嫡姐趾高气昂地对霓裳炫耀:“妹妹,这嫡子配嫡女,庶子配庶女,才称得上门当户对,天作之合对不对?”
家中之人更是捧高踩低,给霓裳准备的嫁妆少得可怜,好在小娘虽是出自商户之家,娘家却颇有家产,豁上脸皮求外祖给她筹备了一份颇丰的嫁妆。
嫁妆的多少霓裳根本不在乎,她的记忆中从小嫡姐便是家中的掌上明珠,而她便是那个不起眼的庶女,被人遗忘不是应该的事吗?
她只是每天都在迷茫,似乎自己忘记了什么事情,这件事情很重要,很重要,可是即使她绞尽脑筋也想不起来。
侯府今天张灯结彩好不热闹,只是热闹非凡、宾客如云的是主院,霓裳所在的偏院依旧冷冷清清。
喝得醉醺醺的新郎连偏院的门都没有进,便去了隔壁院通房的屋子。
虽然丫鬟婆子们的眼神奇怪,却让霓裳松了口气,让陌生人近身,她好像会打死他,她不知道从哪里来的直觉。
一晃三天过去,府中的喜字还未揭下,主院却传来小侯爷新婚之夜,受命带兵前往前线战场的消息。
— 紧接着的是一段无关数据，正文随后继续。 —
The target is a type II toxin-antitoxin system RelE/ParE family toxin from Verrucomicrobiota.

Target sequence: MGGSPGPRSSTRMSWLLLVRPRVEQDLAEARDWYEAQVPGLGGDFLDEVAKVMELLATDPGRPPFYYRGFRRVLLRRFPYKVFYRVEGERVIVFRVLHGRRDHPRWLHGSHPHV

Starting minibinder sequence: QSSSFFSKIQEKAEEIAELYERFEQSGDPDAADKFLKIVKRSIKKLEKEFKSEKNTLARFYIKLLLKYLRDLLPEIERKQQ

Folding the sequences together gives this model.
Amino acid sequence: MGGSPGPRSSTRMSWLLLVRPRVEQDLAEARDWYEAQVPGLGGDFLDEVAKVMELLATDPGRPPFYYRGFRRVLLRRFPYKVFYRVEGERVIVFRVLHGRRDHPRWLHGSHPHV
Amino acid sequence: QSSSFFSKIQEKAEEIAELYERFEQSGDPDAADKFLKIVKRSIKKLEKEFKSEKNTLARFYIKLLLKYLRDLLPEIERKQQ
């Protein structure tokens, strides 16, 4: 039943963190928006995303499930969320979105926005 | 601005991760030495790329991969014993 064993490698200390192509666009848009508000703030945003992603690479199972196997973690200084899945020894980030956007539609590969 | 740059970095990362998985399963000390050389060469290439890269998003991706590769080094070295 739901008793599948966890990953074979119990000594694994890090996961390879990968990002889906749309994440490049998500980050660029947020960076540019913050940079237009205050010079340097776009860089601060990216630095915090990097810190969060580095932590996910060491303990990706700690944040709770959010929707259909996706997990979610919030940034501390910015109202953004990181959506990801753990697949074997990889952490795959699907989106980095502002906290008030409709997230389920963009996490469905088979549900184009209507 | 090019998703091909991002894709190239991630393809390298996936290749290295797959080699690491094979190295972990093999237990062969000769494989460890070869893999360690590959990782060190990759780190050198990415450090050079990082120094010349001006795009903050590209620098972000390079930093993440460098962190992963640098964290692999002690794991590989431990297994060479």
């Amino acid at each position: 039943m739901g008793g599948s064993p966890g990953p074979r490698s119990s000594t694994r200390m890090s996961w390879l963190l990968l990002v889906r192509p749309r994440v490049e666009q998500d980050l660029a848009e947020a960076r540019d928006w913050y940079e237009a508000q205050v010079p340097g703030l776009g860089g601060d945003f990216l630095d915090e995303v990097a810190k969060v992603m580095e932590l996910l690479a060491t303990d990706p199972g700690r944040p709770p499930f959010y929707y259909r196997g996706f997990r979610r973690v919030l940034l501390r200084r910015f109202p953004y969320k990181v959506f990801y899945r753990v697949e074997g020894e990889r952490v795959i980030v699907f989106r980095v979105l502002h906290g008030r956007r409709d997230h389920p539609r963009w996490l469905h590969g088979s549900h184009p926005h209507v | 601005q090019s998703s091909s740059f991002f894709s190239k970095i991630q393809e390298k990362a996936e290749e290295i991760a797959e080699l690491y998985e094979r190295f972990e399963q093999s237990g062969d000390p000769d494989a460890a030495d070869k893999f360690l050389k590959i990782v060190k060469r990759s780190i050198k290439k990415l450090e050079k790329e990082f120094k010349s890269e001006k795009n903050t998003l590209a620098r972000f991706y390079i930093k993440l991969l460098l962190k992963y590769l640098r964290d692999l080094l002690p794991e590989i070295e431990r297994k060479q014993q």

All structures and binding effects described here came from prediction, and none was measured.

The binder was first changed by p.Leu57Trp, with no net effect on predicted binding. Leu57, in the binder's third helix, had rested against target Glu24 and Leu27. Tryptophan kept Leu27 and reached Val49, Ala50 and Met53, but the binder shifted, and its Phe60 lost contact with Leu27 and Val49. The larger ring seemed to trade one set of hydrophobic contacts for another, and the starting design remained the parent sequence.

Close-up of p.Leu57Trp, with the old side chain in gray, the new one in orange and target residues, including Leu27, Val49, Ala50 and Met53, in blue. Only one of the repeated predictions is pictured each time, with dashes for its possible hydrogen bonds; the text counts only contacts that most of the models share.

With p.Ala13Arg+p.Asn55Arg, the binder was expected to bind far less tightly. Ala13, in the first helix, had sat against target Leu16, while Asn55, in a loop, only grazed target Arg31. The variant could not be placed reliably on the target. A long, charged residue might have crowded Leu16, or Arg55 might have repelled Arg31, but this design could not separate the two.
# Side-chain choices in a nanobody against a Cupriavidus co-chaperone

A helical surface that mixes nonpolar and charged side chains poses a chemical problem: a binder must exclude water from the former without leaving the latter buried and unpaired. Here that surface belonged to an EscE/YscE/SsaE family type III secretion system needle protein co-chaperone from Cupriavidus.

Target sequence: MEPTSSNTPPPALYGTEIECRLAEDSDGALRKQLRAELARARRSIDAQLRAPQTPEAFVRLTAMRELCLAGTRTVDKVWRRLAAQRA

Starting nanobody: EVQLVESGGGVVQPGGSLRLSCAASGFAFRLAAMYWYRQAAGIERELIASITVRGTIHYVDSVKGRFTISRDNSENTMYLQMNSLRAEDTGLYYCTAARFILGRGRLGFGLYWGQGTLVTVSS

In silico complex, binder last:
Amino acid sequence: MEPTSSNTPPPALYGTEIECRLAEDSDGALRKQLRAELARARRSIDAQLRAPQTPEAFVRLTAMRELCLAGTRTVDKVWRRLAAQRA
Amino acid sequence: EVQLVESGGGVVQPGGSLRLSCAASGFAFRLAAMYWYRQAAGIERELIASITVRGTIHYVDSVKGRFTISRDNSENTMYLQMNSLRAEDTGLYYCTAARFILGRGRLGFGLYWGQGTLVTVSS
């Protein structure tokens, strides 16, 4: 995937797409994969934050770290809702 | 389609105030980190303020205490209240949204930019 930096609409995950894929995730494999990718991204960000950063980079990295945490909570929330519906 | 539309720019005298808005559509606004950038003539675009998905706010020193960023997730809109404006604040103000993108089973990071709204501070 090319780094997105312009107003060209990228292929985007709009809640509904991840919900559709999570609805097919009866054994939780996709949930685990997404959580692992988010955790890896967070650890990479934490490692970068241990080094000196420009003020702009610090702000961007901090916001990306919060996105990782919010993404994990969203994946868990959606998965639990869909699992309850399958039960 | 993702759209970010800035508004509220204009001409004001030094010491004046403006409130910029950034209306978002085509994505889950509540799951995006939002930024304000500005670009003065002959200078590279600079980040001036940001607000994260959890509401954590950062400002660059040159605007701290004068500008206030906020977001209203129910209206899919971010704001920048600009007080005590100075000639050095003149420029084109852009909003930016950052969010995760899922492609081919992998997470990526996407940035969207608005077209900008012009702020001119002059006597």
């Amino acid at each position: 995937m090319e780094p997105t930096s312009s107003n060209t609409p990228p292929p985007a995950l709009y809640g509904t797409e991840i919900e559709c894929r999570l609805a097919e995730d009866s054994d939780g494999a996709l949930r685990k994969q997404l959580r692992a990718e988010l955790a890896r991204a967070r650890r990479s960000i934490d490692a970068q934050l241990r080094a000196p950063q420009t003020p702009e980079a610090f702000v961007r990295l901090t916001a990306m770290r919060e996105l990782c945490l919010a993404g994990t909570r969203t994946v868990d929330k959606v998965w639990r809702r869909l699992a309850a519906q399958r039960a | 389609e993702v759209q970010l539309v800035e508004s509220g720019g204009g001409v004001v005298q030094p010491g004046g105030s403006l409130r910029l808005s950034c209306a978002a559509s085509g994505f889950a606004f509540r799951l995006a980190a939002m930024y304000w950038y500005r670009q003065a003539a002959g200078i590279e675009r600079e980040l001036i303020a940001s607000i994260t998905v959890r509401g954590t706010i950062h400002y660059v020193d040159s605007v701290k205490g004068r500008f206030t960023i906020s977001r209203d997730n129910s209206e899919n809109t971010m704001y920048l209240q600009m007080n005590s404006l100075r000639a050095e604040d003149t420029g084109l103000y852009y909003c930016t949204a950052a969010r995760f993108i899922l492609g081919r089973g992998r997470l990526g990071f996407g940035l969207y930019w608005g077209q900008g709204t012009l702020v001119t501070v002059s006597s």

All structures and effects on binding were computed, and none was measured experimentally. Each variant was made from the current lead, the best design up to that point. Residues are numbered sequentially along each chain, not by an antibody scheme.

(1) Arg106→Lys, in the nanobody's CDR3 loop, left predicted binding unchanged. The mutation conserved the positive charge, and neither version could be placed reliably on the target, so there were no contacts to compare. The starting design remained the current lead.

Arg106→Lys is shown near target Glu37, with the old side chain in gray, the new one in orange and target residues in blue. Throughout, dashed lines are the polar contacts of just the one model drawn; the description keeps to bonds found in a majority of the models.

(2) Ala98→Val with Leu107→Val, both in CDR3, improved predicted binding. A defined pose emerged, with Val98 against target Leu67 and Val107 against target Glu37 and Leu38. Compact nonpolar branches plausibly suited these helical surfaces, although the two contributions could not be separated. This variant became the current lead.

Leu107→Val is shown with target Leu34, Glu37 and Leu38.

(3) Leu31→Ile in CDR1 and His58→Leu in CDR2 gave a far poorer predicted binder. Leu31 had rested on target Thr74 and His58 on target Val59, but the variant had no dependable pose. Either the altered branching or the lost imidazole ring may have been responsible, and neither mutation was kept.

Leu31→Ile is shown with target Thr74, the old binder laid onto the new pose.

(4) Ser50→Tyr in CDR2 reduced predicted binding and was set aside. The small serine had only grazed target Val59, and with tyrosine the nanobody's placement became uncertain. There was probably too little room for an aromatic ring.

嫡姐新婚之夜独守空闺,被传成了京中的笑柄,没想到更惨的事情还在后面,小侯爷因为贪功冒进被困在燕州城中,三个月后,粮草尽断,被敌国大军破开城门,所带兵马皆壮烈牺牲。
因而,嫡姐过门未到百日,便成了寡妇。而霓裳则接替嫡姐长媳的位置协助管理侯府。
嫡姐听到这个消息后,病倒在床。侯府众人本就对嫡姐不满,如今小侯爷战死,更是将所有罪责都推到了嫡姐身上,认为她克夫。在这偌大的侯府中,竟成了人人厌恶之人。嫡姐只能独守空房,寂寞度日。
嫡姐正是二八年华,怎守得住寂寞,两年后便收拾细软偷偷回了丞相府,却被父亲连夜送了回来。
对着不听话的嫡姐,丞相父亲毫不犹豫地给了她一巴掌,口中更是骂道:“你这个逆女,侯府世代忠良,你能为为国尽忠的夫君守寡,是你的福气,不要身在福中不知福,如果你敢做出对不起小侯爷的事来,我就将你沉塘。”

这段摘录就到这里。